People who don't care much about food think that a Big Mac makes a good dinner. They can eat the same food for two weeks in a row and not feel deprived. They don't see a need in trying new foods, new cuisines because they are quite happy with what they know.
I believe that wether you love food or not is 50% determined by your personality and 50% by your upbringing. I believe you can learn to love good food. There are also of course various stages of food love.
In my "research" (which consists of having lived with many different kinds of people) I found that people who like food and people who don't care about food come in all shapes and sizes. I did find that people who don't care about food are often very skinny or very big and that they are very often not healthy because they don't care about the nutrition they put in their body, they just want a quick fix and thus resort to ready meals and fast food.
People who love food most often are a normal weight, sometimes a few pounds overweight but usually still quite healthy. But of course - there is no "standard".
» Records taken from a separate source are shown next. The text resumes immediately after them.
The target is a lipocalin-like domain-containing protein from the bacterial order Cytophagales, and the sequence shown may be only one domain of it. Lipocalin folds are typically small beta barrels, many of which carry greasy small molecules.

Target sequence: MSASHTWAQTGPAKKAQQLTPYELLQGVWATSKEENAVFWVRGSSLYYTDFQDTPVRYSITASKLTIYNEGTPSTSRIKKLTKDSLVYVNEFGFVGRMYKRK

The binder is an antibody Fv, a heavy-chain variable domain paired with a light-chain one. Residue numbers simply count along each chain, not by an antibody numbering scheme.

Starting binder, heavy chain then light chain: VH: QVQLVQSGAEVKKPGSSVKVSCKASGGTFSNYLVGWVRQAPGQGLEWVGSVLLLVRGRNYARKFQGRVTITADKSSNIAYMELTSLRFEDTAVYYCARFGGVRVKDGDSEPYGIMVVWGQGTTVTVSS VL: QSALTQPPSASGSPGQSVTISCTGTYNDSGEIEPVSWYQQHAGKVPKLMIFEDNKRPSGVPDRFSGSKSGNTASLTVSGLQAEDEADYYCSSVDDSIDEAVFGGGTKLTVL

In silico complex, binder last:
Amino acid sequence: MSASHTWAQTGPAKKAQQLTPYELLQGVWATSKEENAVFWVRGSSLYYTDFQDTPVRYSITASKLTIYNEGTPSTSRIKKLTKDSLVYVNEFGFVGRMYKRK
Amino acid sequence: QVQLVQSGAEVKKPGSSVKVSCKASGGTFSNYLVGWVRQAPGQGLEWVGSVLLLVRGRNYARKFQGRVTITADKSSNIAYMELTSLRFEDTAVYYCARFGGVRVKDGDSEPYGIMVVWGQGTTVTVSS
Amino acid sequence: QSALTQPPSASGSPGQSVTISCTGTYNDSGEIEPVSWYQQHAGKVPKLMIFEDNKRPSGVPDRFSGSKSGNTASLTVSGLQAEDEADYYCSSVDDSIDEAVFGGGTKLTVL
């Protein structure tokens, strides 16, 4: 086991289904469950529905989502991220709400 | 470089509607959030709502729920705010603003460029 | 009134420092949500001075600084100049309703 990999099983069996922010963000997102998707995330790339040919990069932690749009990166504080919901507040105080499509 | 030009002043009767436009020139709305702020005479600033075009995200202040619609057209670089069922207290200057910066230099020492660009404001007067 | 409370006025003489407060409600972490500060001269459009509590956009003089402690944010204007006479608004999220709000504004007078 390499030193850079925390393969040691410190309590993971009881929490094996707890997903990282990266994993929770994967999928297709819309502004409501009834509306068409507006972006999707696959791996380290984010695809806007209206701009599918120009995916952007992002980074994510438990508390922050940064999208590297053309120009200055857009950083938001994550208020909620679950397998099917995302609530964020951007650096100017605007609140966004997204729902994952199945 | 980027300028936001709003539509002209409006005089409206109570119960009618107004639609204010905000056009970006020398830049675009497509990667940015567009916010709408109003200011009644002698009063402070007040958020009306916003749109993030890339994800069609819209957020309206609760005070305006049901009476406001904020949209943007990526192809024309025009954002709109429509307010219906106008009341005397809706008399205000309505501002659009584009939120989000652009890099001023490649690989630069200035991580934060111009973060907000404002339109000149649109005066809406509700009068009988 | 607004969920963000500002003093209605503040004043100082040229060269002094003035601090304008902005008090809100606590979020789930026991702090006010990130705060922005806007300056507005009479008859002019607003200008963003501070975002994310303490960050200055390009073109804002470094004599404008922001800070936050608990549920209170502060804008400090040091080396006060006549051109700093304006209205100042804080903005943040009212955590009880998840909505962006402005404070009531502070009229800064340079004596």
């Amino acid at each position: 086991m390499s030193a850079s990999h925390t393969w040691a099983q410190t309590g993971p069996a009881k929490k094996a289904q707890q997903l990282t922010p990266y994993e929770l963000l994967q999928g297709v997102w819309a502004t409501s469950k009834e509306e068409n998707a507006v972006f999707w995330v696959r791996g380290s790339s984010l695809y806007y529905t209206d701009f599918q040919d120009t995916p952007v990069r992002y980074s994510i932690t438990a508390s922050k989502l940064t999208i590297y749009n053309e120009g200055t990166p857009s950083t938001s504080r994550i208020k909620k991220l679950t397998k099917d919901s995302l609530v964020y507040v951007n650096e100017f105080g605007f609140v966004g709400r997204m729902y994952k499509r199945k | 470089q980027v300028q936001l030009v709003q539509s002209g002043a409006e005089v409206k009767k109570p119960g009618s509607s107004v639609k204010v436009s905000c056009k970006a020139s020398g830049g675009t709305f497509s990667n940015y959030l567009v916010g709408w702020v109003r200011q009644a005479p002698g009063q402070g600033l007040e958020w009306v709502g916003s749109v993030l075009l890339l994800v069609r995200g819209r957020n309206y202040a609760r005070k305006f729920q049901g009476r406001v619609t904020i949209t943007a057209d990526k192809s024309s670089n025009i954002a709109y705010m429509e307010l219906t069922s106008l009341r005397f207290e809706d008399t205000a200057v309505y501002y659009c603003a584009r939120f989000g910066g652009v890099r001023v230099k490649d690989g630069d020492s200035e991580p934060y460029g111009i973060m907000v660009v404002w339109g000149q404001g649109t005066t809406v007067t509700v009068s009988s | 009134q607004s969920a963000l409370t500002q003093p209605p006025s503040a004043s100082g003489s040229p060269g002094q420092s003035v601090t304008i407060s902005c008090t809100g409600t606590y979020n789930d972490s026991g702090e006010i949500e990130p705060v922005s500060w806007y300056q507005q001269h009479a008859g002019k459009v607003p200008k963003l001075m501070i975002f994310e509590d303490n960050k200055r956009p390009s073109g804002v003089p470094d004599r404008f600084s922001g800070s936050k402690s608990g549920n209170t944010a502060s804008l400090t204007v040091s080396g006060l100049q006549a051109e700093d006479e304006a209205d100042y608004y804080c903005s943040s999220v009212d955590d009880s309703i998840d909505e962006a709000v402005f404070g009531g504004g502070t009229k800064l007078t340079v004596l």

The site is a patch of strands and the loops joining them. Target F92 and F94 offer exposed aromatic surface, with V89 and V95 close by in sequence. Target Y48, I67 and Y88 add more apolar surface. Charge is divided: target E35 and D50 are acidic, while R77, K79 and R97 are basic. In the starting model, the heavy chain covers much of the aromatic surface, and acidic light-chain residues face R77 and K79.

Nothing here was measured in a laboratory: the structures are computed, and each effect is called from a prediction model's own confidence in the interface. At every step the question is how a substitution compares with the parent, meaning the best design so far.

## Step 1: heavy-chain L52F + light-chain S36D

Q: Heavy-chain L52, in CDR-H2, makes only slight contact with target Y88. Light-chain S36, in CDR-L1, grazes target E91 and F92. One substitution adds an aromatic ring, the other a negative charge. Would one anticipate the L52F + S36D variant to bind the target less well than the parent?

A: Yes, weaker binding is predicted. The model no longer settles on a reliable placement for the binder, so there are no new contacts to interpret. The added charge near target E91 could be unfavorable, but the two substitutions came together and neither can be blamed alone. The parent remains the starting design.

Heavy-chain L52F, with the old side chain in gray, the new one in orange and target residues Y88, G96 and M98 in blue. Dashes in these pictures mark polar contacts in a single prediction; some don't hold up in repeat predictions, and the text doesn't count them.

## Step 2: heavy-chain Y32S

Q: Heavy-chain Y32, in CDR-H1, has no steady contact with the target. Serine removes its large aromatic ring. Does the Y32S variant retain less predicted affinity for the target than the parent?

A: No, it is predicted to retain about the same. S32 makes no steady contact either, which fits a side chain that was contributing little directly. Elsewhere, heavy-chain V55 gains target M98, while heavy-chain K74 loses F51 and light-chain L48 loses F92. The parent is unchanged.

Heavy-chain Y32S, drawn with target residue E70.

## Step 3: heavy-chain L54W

One sign of Americas obsession with food is the Food Network. This TV channel used to have a viewer-demographic of mostly 50-80 year olds. In the past two years this has changed drastically. Not only did they increase their ratings by 10% - just this past year - they now also appeal to younger people. Maybe it's just that they have insanely hot cooks like Giada de Laurentiis and David Lieberman but I have another theory. I think in an attempt to not get fat, a lot of food lovers deprive themselves of what they really would like to eat. Watching the food network is like window shopping for eating.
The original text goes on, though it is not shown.